Automation is likely to move beyond the skies, too. Shaw, an infantry officer by training, sees weaker militaries following the U.S. lead by deploying unmanned ground and sea vehicles. “If it comes by air, it’s going to come by ground and eventually by sea,” Shaw said. “These unmanned systems are just going to proliferate because they’re cheaper, and they’re just going to get smaller and smaller.”

U.S. defense planners are already moving in that direction. Mark Esper, the former defense secretary, sought to reach the Trump administration’s goal of a 355-ship Navy by investing more into research and engineering for unmanned vessels. It’s not clear yet how the Biden administration will approach the future size and composition of the fleet, but the Navy and Marine Corps released a road map for the use of unmanned systems last month. 

Meanwhile, unmanned aerial vehicles are becoming more lethal. Shaw noted that drones will increasingly resemble aerial tanks—flying, armored beasts that can pack a devastating punch. And as drones become harder to kill, troops on the ground will potentially become easier to kill, with battlefield surveillance also getting cheaper. That means the Army, which hasn’t changed its camouflage face paint pattern for more than two decades, needs to find new ways to avoid being spotted, and killed, even by a weaker opponent.

That’s creating new challenges for the U.S. style of maneuver warfare. Even communication over FM radio, which was the standard operating procedure for U.S. troops fighting in Iraq and Afghanistan over the past two decades, will need to be rethought as countries like Russia are getting much more skilled at locating—and striking—units that are careless about staying unmasked on the electromagnetic spectrum.

“We need to be thinking about greater camouflage than just this,” Shaw said. “You can hide a vehicle wherever you want to hide it. Here’s what you can’t hide: the tracks that go into the position, the tank tracks, the mud rucks, or whatever. Same thing with footprints. So at the tactical [level], we’ve got to figure out how to mask our movements, mask our position, mask our headquarters.”

Hours of footage from Nagorno-Karabakh conflict

Shaw’s unit, which spent most of the past two decades sending specially trained advisors downrange to fight threats including improvised explosive devices in Iraq and information warfare in Europe, is closing in May, part of a previous reorganization effort by then-Defense Secretary Esper last year. An Army analysis assessed the need to use the group’s resources and manpower to prep for a major-power war.

But Shaw is busy briefing other service leaders, such as Army Training and Doctrine Command chief Gen. Paul Funk, on what he and his soldiers have learned from hours of poring over footage from the Nagorno-Karabakh fight.

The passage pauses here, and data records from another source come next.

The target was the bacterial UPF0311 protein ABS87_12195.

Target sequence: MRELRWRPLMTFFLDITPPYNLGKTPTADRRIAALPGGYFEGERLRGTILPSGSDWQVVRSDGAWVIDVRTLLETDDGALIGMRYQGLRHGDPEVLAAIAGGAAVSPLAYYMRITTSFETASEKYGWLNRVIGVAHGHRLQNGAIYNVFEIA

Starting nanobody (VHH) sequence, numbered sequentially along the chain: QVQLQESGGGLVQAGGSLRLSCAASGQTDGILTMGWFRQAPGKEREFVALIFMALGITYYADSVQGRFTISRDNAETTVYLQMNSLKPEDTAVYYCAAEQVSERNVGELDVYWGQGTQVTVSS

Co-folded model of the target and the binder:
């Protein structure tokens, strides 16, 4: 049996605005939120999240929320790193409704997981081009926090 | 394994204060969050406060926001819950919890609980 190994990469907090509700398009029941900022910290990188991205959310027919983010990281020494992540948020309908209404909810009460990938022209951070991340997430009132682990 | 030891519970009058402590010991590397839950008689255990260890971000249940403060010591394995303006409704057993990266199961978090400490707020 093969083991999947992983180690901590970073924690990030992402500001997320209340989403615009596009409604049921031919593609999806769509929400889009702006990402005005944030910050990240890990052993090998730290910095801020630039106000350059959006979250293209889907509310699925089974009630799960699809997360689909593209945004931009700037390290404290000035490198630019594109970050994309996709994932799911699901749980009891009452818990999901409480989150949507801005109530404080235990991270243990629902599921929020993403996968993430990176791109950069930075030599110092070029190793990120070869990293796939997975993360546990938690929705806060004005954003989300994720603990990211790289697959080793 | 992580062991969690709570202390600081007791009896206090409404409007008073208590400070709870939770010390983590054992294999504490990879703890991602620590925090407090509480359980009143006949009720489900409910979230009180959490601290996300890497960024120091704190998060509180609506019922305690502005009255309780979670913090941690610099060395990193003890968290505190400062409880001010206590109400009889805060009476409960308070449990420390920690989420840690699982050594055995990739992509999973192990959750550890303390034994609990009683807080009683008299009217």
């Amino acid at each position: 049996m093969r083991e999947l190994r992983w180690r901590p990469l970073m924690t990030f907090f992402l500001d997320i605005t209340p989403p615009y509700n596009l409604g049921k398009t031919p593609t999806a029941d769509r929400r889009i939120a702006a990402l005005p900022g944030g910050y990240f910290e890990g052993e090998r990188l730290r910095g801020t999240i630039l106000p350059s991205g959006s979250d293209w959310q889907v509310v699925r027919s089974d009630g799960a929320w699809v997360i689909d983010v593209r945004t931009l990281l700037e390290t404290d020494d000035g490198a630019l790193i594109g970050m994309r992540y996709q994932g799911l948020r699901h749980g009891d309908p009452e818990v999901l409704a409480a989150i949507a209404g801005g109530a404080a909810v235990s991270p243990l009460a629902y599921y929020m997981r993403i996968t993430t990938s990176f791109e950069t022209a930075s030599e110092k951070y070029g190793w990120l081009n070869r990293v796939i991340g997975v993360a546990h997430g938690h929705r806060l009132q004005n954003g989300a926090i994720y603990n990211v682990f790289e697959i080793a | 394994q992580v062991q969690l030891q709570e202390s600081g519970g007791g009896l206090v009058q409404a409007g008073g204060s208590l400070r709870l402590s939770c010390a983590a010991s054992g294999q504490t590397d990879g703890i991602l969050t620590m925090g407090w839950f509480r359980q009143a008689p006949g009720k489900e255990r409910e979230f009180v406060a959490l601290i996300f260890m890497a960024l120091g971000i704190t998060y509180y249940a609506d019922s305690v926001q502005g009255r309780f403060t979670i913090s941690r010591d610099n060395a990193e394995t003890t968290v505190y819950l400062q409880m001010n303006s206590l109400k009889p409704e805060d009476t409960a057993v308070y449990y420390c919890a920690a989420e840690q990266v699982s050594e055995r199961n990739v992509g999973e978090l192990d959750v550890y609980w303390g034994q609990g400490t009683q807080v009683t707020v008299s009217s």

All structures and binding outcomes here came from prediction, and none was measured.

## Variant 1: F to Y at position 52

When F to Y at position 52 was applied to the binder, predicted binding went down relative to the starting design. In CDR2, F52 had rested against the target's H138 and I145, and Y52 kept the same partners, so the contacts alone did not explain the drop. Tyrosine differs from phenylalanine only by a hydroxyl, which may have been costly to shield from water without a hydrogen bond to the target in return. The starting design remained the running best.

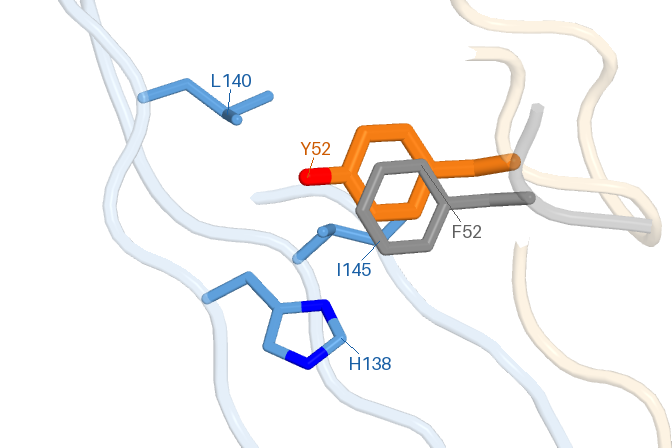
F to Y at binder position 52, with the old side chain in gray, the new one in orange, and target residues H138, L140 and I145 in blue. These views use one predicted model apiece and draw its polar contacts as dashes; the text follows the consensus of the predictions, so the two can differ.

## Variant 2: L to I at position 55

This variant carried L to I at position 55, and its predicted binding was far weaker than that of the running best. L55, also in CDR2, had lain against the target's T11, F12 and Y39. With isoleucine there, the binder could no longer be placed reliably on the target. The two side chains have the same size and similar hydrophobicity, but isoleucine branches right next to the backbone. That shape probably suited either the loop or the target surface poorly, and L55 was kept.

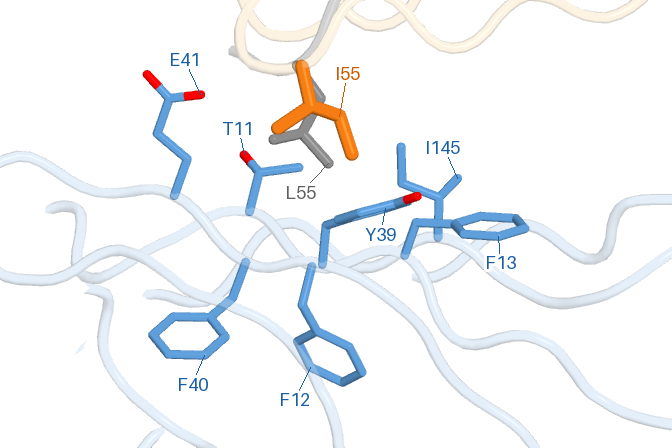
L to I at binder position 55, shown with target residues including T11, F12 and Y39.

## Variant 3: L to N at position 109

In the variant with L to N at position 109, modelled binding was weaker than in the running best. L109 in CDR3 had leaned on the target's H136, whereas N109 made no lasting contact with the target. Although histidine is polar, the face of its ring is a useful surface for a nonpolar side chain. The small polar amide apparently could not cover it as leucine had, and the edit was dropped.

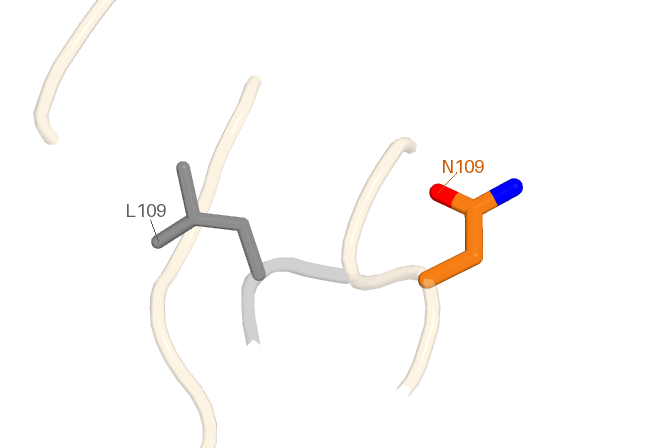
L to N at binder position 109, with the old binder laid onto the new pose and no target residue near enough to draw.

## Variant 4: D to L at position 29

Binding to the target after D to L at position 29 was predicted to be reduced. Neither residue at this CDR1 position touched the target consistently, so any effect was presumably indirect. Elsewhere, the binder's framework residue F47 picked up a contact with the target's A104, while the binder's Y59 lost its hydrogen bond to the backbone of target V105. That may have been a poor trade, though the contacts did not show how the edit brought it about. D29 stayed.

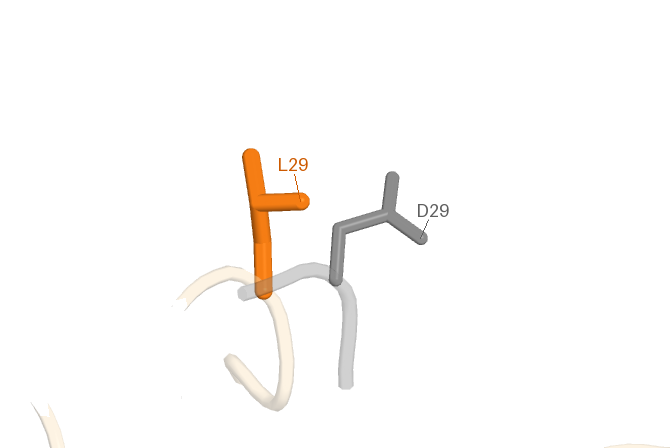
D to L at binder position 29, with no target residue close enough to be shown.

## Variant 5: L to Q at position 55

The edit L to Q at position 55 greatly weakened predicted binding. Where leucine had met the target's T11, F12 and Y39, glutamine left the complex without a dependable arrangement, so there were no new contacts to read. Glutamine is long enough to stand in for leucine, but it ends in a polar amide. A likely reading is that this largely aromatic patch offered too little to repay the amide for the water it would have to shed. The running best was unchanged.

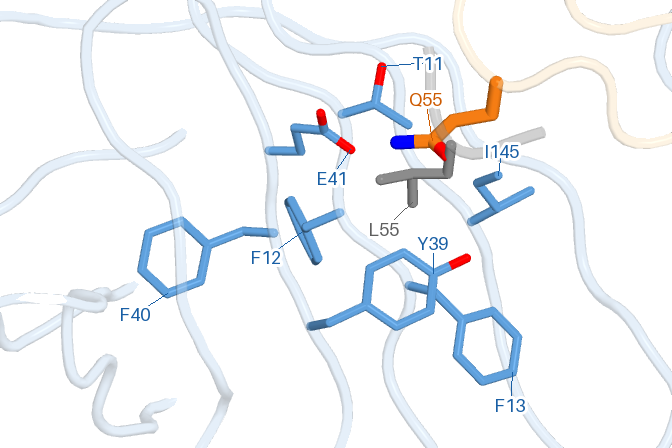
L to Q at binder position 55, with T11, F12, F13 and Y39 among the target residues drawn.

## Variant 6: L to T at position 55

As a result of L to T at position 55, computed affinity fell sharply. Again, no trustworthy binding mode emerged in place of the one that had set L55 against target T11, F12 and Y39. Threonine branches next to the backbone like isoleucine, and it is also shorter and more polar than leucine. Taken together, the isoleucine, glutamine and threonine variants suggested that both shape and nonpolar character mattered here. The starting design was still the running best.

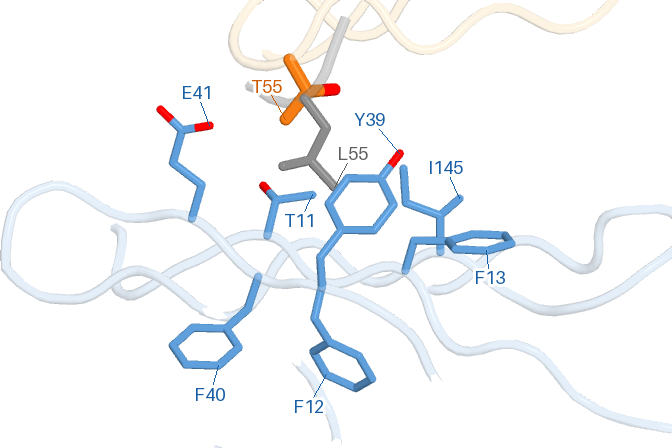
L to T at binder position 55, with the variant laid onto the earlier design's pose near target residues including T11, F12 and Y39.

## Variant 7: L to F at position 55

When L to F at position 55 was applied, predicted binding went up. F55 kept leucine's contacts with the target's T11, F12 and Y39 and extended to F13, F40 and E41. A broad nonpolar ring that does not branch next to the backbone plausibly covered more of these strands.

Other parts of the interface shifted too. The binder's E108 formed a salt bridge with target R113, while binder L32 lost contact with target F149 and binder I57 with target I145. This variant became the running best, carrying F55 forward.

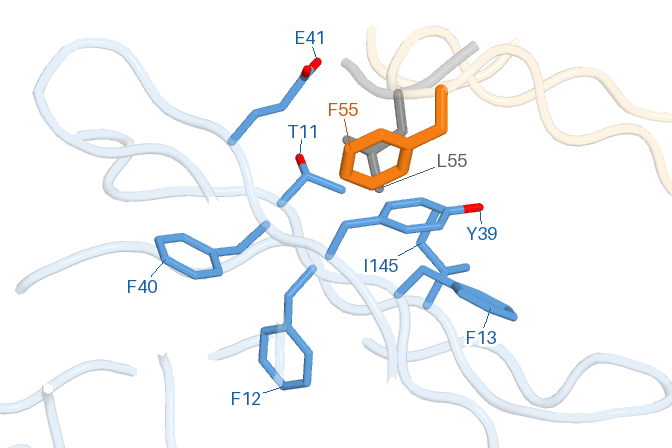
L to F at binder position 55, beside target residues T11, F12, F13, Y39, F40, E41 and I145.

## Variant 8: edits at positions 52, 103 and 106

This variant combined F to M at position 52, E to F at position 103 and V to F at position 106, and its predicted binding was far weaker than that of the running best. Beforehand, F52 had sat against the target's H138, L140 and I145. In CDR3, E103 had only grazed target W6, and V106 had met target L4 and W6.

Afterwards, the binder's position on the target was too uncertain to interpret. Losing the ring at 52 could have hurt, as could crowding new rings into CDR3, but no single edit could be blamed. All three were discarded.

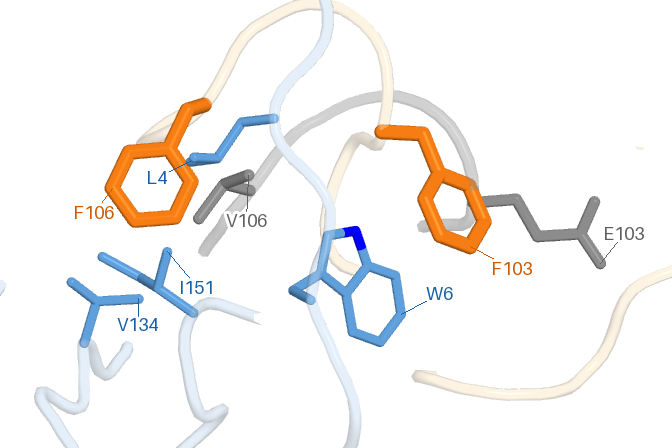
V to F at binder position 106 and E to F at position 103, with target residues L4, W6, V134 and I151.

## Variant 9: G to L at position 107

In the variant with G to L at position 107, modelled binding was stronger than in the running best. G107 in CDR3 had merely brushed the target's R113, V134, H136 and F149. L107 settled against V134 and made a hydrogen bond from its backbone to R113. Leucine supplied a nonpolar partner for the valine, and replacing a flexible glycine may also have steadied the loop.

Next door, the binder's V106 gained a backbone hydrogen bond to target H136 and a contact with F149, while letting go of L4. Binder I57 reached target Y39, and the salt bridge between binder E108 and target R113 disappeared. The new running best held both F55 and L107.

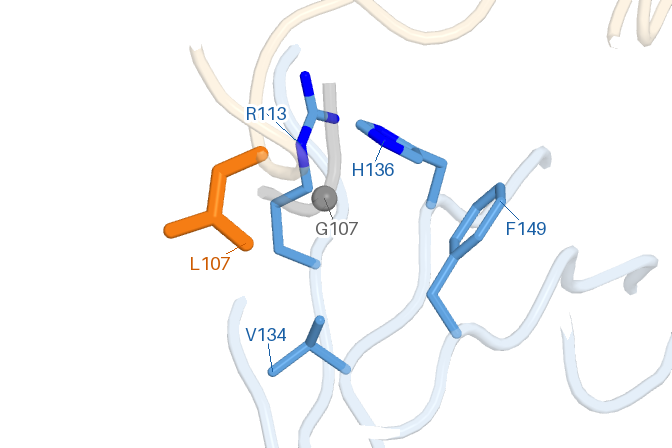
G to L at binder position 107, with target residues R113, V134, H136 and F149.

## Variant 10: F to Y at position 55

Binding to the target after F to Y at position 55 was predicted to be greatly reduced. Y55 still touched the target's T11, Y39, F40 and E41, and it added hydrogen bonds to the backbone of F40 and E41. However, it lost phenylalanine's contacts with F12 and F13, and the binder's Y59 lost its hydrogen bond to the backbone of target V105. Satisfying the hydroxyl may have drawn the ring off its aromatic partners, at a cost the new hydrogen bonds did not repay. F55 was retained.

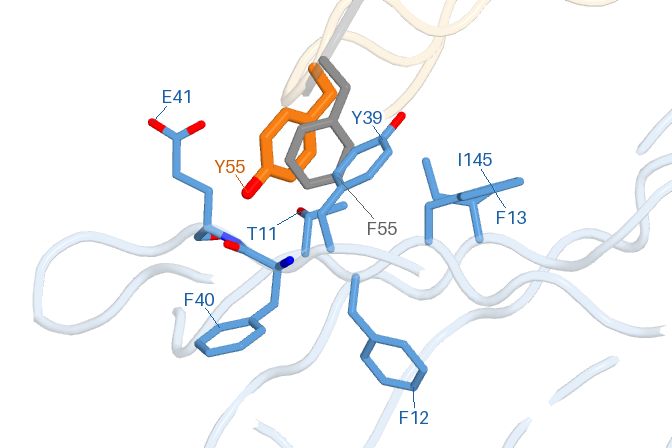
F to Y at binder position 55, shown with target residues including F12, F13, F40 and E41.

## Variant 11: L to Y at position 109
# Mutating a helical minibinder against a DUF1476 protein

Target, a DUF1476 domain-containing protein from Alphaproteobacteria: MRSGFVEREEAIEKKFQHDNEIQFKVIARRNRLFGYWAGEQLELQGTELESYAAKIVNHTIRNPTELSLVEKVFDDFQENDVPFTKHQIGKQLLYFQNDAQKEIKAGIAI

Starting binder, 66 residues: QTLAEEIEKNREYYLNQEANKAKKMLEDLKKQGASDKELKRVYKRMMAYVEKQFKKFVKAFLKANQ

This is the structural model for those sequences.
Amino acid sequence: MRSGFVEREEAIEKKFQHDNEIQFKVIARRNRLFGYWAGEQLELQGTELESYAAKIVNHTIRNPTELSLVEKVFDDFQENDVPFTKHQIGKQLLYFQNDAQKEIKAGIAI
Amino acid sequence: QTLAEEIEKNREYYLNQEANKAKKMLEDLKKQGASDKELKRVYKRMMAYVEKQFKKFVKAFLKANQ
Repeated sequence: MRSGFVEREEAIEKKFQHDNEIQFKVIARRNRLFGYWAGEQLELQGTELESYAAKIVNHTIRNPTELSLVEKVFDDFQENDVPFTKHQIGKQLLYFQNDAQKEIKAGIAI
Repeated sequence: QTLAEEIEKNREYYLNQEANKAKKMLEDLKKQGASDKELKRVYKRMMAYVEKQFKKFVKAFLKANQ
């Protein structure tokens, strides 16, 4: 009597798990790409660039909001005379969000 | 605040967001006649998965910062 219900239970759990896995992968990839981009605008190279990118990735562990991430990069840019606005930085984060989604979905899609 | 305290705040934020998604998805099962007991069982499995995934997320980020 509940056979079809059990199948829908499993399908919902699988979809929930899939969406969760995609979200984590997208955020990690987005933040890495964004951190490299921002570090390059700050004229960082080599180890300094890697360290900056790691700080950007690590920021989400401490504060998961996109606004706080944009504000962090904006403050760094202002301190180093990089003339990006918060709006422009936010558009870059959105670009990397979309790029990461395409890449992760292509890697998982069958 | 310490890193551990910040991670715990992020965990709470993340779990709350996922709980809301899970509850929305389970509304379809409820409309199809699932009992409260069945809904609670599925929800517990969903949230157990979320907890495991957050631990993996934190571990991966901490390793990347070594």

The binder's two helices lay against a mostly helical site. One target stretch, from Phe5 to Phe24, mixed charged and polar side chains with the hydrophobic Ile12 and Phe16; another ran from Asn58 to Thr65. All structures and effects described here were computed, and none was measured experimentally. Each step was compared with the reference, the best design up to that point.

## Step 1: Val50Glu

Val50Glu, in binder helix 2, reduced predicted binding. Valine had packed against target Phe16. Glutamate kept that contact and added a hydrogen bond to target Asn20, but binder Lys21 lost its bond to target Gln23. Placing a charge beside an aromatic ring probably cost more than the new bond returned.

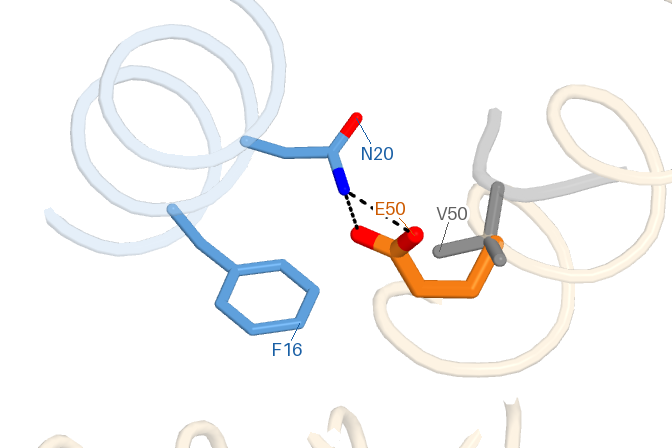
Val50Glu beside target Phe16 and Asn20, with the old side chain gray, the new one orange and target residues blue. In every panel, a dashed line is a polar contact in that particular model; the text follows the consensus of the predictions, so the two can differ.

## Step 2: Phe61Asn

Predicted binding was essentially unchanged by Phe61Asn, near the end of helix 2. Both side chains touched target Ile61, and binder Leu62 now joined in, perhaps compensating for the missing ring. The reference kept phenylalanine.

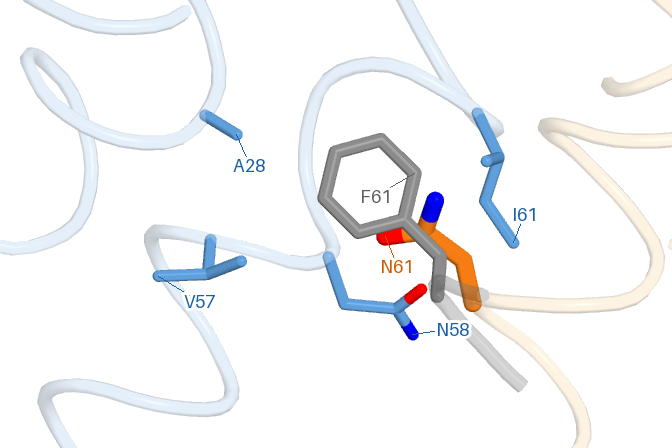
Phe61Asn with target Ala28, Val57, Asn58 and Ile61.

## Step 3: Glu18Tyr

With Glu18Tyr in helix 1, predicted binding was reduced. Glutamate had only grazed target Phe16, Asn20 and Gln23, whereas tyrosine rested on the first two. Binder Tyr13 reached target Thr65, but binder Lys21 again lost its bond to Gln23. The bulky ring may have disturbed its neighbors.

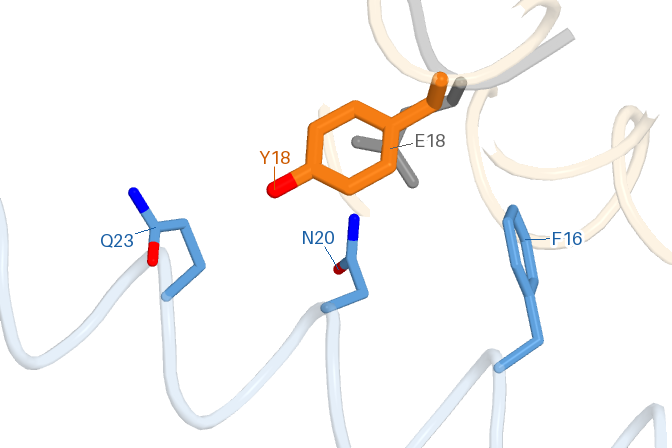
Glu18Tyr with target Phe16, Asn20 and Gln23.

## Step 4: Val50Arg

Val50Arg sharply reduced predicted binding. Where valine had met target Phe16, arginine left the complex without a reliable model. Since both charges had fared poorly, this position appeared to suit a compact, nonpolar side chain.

He has brought on a historian to write a full study of the group’s history.

And he’s hoping that the lessons from the group’s 20 years in business will stay in the Army’s bloodstream, even as service leaders turn their attention away from the wars of the Middle East to deal with an increasingly assertive China—which has also disrupted U.S. planning with increasingly accurate ranged missiles. The Army, which has long enjoyed a firepower advantage in static positions, will have to think about reinventing the wheel to be a constantly mobile force, avoiding detection and incoming fire.

“If survivability moves are constant, that increases your rate of consumption for food, water, fuel. People have to sleep,” Shaw said. “We’re going to have to have leaders who are comfortable operating under the uncomfortable.”